* **About this exercise**: Below are some records. Write out exactly their lines from the one with "F58W and Y57T" through the one with "F43M beside target E120, E123 and Q124.", and leave the pictures behind.

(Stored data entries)
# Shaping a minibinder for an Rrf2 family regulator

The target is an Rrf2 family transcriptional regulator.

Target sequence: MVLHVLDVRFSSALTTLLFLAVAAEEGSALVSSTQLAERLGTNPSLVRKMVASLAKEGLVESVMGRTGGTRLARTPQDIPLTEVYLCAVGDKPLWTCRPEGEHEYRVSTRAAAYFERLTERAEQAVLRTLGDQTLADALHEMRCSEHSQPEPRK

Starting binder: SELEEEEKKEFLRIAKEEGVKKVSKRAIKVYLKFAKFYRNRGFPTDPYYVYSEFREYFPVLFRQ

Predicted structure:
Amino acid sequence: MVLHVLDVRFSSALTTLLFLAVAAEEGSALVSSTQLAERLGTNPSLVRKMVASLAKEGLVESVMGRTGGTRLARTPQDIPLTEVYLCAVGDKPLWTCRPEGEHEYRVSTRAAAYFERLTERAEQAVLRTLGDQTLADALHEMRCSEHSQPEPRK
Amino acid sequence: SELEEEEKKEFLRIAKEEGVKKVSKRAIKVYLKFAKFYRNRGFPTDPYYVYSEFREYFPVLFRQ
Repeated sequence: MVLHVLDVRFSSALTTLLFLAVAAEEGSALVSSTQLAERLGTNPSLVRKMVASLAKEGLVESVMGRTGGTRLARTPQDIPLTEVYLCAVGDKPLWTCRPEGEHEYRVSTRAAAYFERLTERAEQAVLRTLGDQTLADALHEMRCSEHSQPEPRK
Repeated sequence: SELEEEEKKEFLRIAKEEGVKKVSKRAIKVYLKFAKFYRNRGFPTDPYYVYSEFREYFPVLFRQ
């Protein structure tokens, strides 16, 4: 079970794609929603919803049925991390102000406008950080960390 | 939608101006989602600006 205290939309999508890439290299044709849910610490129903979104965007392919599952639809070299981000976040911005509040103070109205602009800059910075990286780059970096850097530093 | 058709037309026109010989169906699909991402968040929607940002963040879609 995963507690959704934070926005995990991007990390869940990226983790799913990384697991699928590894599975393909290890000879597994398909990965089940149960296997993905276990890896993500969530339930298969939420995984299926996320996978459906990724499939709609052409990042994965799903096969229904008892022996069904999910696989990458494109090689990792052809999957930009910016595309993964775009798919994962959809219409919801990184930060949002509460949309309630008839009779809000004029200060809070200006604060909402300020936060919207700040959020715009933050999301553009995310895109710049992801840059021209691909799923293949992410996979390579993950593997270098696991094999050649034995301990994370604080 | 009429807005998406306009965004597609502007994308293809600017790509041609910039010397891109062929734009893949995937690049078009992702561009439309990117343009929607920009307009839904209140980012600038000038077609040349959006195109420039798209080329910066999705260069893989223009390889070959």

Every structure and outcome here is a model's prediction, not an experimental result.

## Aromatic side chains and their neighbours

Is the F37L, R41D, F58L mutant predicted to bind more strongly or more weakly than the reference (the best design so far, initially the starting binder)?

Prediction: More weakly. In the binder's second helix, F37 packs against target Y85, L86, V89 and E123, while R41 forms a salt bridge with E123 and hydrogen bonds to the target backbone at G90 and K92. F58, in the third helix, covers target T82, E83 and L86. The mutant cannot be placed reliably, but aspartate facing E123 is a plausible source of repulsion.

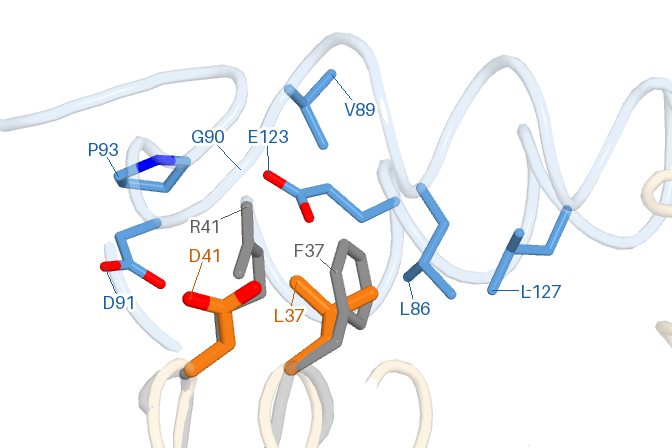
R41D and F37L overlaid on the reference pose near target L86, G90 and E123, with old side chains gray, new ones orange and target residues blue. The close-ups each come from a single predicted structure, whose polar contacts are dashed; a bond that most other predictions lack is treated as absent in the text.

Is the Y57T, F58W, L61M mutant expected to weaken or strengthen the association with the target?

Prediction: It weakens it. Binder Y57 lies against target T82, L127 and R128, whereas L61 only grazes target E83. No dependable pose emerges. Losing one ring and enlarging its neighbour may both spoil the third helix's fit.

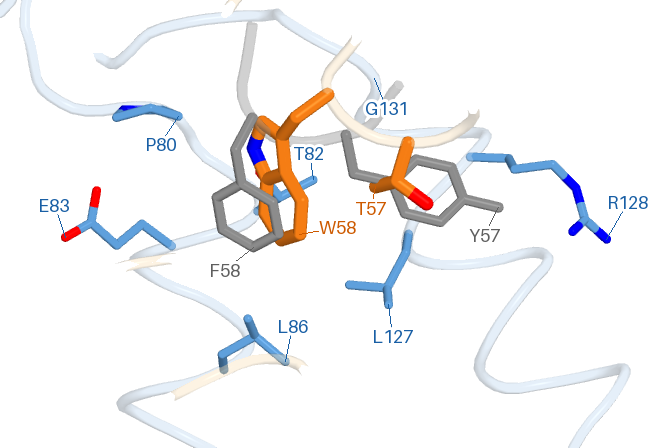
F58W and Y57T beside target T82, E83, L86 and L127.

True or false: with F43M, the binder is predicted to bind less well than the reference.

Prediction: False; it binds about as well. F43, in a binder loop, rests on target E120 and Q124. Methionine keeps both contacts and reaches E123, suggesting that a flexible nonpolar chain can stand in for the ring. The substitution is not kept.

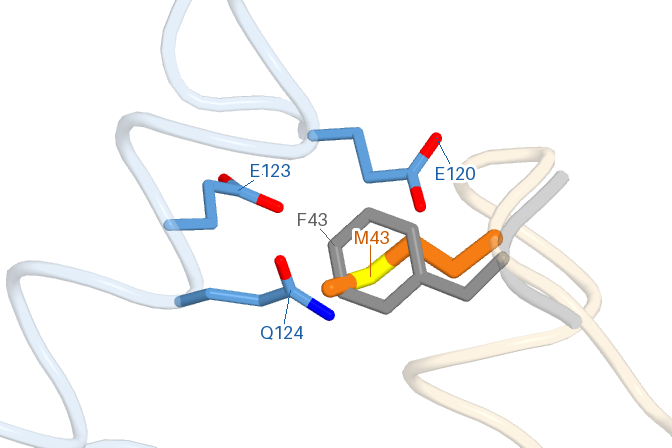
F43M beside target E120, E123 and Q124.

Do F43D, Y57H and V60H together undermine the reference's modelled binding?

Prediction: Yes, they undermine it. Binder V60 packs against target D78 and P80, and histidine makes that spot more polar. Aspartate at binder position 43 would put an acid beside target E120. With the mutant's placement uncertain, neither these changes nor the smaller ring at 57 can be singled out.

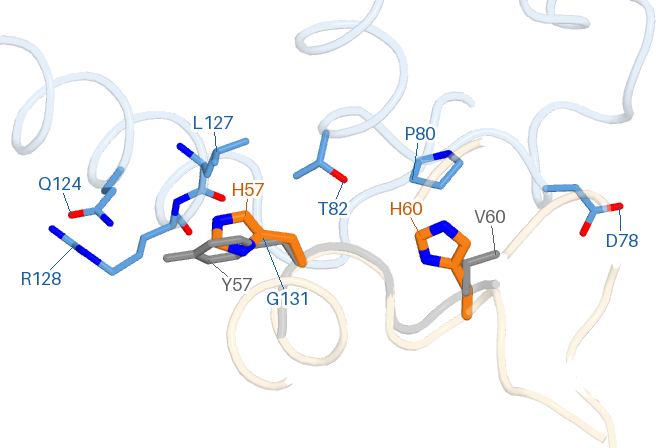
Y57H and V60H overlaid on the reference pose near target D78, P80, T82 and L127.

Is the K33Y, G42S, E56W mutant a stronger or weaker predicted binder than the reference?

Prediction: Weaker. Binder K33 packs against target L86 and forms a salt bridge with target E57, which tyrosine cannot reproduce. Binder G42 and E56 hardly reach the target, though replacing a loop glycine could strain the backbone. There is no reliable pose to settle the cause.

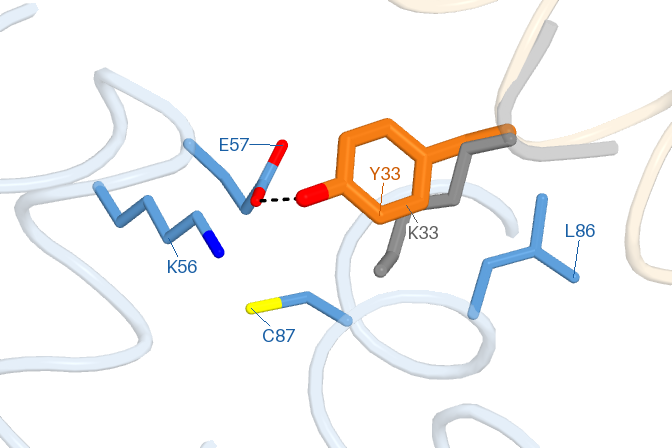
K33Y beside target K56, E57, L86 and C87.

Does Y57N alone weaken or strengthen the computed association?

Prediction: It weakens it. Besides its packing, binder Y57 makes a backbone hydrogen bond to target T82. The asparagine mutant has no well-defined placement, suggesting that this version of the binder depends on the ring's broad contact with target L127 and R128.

* **Output of the task**:
F58W and Y57T beside target T82, E83, L86 and L127.

True or false: with F43M, the binder is predicted to bind less well than the reference.

Prediction: False; it binds about as well. F43, in a binder loop, rests on target E120 and Q124. Methionine keeps both contacts and reaches E123, suggesting that a flexible nonpolar chain can stand in for the ring. The substitution is not kept.

F43M beside target E120, E123 and Q124.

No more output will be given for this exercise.